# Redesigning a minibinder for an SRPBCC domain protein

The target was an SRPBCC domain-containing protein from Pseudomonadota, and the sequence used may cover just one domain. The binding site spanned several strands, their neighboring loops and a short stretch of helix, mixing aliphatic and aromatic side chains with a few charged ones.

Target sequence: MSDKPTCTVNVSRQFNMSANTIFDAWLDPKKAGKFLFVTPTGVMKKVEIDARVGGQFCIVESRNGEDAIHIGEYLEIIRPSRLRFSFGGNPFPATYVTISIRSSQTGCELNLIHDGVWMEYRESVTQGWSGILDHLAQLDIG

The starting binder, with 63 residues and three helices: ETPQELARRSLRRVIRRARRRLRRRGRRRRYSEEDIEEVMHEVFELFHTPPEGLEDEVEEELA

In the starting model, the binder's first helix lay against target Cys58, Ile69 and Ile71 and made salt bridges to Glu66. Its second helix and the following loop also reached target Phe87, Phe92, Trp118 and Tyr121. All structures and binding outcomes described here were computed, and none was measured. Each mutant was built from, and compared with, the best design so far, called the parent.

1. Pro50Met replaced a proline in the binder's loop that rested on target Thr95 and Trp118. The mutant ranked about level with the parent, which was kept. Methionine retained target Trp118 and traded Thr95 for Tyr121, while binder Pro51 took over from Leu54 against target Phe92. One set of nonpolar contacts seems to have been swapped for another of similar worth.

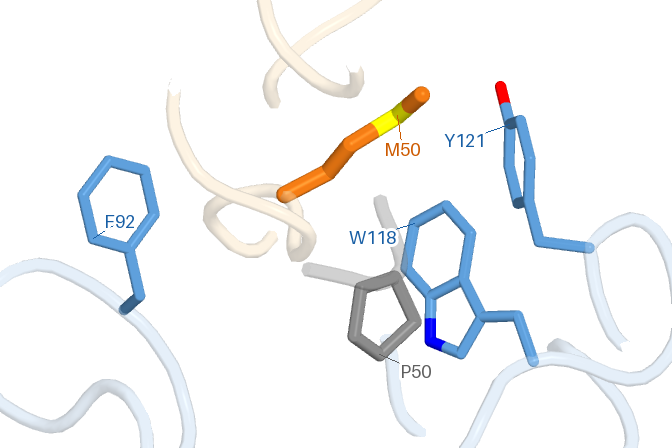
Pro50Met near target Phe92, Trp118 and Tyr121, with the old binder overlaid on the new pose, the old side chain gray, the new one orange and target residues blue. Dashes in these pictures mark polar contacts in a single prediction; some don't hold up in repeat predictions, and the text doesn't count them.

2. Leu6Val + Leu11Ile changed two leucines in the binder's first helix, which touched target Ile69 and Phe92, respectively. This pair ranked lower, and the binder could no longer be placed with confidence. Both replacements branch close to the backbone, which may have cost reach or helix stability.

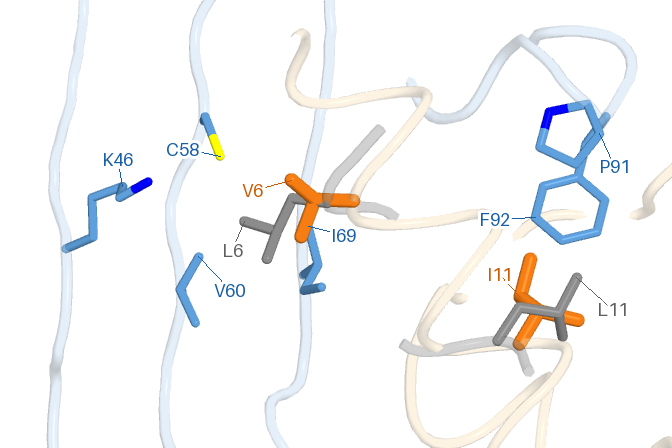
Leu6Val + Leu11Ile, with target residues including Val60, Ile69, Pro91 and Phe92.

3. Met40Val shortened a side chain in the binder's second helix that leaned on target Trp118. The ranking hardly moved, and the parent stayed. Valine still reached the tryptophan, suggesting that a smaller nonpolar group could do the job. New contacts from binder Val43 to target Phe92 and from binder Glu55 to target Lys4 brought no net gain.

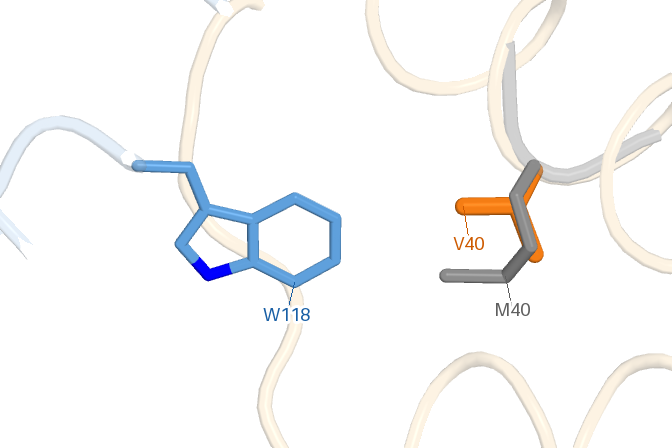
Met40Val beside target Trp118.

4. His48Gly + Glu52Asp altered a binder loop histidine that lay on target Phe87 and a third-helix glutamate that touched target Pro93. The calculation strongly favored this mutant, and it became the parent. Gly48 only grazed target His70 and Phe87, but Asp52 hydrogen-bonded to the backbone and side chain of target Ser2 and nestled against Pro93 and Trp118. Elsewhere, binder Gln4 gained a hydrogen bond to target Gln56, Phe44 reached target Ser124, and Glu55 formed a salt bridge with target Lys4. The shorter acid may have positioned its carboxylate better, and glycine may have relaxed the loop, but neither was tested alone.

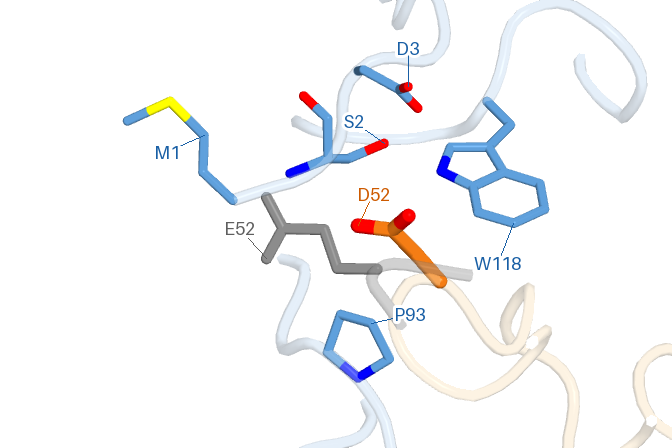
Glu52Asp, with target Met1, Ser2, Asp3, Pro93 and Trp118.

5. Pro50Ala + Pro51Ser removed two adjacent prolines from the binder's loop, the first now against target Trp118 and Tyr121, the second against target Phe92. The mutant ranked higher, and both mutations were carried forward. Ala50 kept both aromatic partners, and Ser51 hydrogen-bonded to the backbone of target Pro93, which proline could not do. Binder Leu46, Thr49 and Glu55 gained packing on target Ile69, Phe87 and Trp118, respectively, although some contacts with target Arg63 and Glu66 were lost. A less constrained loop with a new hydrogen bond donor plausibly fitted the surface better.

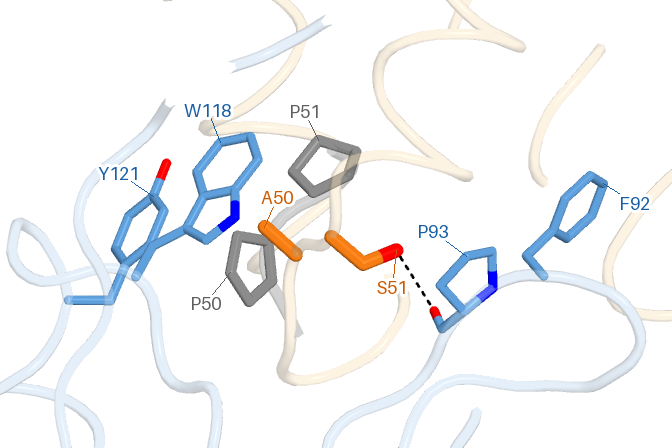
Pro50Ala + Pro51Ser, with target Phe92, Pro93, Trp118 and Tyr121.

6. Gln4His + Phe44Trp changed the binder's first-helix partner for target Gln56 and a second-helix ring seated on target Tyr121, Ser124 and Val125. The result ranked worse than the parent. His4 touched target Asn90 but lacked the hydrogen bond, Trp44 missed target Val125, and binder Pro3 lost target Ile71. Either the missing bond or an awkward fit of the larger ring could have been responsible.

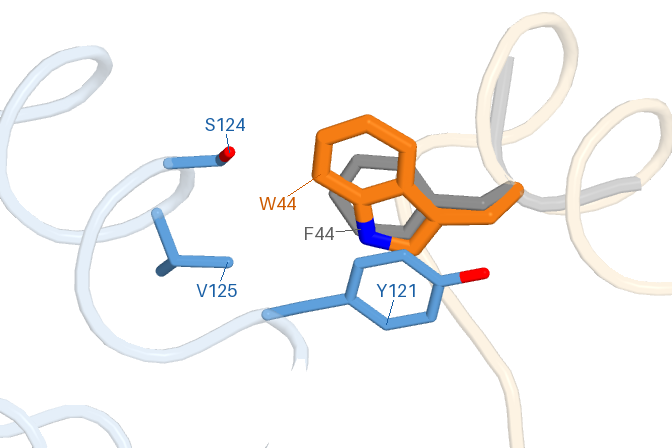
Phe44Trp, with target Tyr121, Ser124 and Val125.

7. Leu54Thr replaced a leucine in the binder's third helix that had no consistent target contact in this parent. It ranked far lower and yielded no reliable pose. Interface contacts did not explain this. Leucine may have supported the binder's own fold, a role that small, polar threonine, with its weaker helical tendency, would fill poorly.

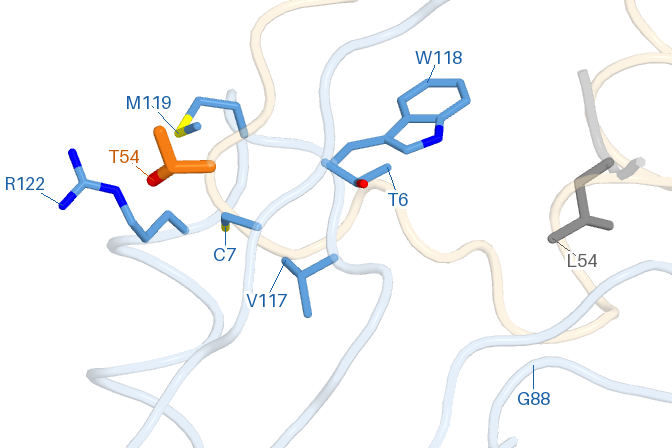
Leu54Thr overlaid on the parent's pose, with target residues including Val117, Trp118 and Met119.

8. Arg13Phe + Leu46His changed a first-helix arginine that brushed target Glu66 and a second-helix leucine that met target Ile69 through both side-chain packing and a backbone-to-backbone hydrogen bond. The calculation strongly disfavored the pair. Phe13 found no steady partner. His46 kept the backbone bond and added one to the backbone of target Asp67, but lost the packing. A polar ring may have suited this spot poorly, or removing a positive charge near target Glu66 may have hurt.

## What you have to do
Only an exact copy of the listing above, from its first line up to and including the line with "In the starting", counts as the answer.

## Task answer
# Redesigning a minibinder for an SRPBCC domain protein

The target was an SRPBCC domain-containing protein from Pseudomonadota, and the sequence used may cover just one domain. The binding site spanned several strands, their neighboring loops and a short stretch of helix, mixing aliphatic and aromatic side chains with a few charged ones.

Target sequence: MSDKPTCTVNVSRQFNMSANTIFDAWLDPKKAGKFLFVTPTGVMKKVEIDARVGGQFCIVESRNGEDAIHIGEYLEIIRPSRLRFSFGGNPFPATYVTISIRSSQTGCELNLIHDGVWMEYRESVTQGWSGILDHLAQLDIG

The starting binder, with 63 residues and three helices: ETPQELARRSLRRVIRRARRRLRRRGRRRRYSEEDIEEVMHEVFELFHTPPEGLEDEVEEELA

In the starting model, the binder's first helix lay against target Cys58, Ile69 and Ile71 and made salt bridges to Glu66. Its second helix and the following loop also reached target Phe87, Phe92, Trp118 and Tyr121. All structures and binding outcomes described here were computed, and none was measured. Each mutant was built from, and compared with, the best design so far, called the parent.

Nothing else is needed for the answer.